I have just gone with it. If it's just a phase - as everyone likes to say - it's a long one Grin

I agree it is easier for girls to dress as boys. Boys dressing as girls is seen totally differently by society. Which is very unfair.

Many parents over the years have commented on DD and the way she presents herself. I'm pleased to say it's all been positive.

Redwinestillfine · 12/12/2020 20:31

He's 6! Just let him dress up at home now and again. Don't turn this into a big deal.

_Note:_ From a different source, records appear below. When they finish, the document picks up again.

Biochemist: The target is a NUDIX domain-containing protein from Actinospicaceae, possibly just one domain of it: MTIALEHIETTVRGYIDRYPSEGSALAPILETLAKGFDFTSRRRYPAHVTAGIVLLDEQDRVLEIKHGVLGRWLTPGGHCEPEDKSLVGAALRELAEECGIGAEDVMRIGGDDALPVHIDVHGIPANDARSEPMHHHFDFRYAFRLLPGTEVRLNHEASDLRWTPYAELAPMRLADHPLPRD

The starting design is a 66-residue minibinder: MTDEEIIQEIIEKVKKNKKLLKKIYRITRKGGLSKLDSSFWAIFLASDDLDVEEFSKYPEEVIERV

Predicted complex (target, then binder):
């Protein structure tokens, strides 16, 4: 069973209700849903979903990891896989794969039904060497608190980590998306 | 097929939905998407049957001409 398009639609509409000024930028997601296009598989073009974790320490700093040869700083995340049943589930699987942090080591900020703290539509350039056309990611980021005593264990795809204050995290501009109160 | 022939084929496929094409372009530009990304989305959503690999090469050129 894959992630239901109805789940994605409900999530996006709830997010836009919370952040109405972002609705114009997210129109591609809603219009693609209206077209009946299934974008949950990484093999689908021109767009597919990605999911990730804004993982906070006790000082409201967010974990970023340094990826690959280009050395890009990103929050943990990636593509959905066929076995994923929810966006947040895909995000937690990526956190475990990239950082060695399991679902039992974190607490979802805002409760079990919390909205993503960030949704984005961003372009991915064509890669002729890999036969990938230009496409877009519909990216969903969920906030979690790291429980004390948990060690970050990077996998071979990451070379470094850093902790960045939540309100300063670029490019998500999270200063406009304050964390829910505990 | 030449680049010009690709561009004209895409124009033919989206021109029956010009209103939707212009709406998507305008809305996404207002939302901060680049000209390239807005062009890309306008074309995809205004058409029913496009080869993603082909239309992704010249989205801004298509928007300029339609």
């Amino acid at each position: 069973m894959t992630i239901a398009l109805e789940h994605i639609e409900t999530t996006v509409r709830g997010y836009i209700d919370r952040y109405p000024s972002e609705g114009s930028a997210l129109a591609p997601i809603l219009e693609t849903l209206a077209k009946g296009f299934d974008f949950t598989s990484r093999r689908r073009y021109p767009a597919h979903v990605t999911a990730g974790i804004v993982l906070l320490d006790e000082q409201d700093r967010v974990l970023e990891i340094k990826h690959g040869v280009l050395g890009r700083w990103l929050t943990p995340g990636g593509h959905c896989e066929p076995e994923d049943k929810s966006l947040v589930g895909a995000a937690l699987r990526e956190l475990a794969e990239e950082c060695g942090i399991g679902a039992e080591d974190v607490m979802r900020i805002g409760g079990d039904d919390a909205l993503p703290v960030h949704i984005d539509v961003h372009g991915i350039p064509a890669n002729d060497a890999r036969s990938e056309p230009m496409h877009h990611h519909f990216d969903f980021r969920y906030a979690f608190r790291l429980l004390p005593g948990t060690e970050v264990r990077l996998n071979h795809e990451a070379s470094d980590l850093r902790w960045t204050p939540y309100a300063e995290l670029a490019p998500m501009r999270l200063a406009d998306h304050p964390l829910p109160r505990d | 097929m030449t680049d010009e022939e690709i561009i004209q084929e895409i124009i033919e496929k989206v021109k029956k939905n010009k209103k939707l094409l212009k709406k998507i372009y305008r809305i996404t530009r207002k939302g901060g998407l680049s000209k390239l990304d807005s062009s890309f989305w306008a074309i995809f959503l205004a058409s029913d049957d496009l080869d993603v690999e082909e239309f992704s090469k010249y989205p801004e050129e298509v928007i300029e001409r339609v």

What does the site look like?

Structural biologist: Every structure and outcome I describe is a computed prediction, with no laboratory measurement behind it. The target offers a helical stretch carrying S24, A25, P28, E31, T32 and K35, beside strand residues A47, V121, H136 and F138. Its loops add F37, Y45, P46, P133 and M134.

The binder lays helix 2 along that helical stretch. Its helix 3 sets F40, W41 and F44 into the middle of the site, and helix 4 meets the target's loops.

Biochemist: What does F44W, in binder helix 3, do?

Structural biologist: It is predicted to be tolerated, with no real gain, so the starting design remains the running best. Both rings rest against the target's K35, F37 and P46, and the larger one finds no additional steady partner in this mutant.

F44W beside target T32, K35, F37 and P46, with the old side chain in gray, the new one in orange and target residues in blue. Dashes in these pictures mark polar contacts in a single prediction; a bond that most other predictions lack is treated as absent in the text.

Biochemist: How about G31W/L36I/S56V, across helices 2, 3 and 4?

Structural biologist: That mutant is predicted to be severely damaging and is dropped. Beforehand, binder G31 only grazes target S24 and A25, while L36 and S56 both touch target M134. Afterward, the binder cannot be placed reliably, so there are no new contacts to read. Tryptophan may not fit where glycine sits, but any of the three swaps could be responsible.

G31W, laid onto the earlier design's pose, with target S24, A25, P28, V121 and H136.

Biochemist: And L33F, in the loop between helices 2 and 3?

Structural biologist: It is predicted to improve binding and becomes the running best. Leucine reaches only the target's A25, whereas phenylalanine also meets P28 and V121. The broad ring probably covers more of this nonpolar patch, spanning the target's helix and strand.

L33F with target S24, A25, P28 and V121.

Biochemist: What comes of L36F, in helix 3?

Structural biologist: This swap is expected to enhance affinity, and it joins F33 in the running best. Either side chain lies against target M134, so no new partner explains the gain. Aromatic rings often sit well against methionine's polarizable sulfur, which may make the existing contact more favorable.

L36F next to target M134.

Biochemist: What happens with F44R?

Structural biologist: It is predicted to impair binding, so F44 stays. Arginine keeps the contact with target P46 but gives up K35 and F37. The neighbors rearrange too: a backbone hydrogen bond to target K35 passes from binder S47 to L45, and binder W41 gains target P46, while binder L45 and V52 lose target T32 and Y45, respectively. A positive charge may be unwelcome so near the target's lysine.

Unicant · 12/12/2020 20:35

Maybe show him some pictures of men in dresses etc? Harry Styles was on the cover of vogue in a dress recently wasnt he? I think its important to let him know that boys can wear dresses and enjoy pretty things if they like... its hard to understand that as a child because young kids can sometimes being really sexist and repressive with each other because they are working out their own concepts of gender roles..

RayOfSunshine2013 · 12/12/2020 21:03

I’d personally ignore completely and it will pass, if it doesn't and he gets to 18, crack on and get the glitter out, but my responsibility as a parent would not allow me to let them make such damaging decisions as a child.

VenusClapTrap · 12/12/2020 21:07

Wearing a dress is hardly making a damaging decision.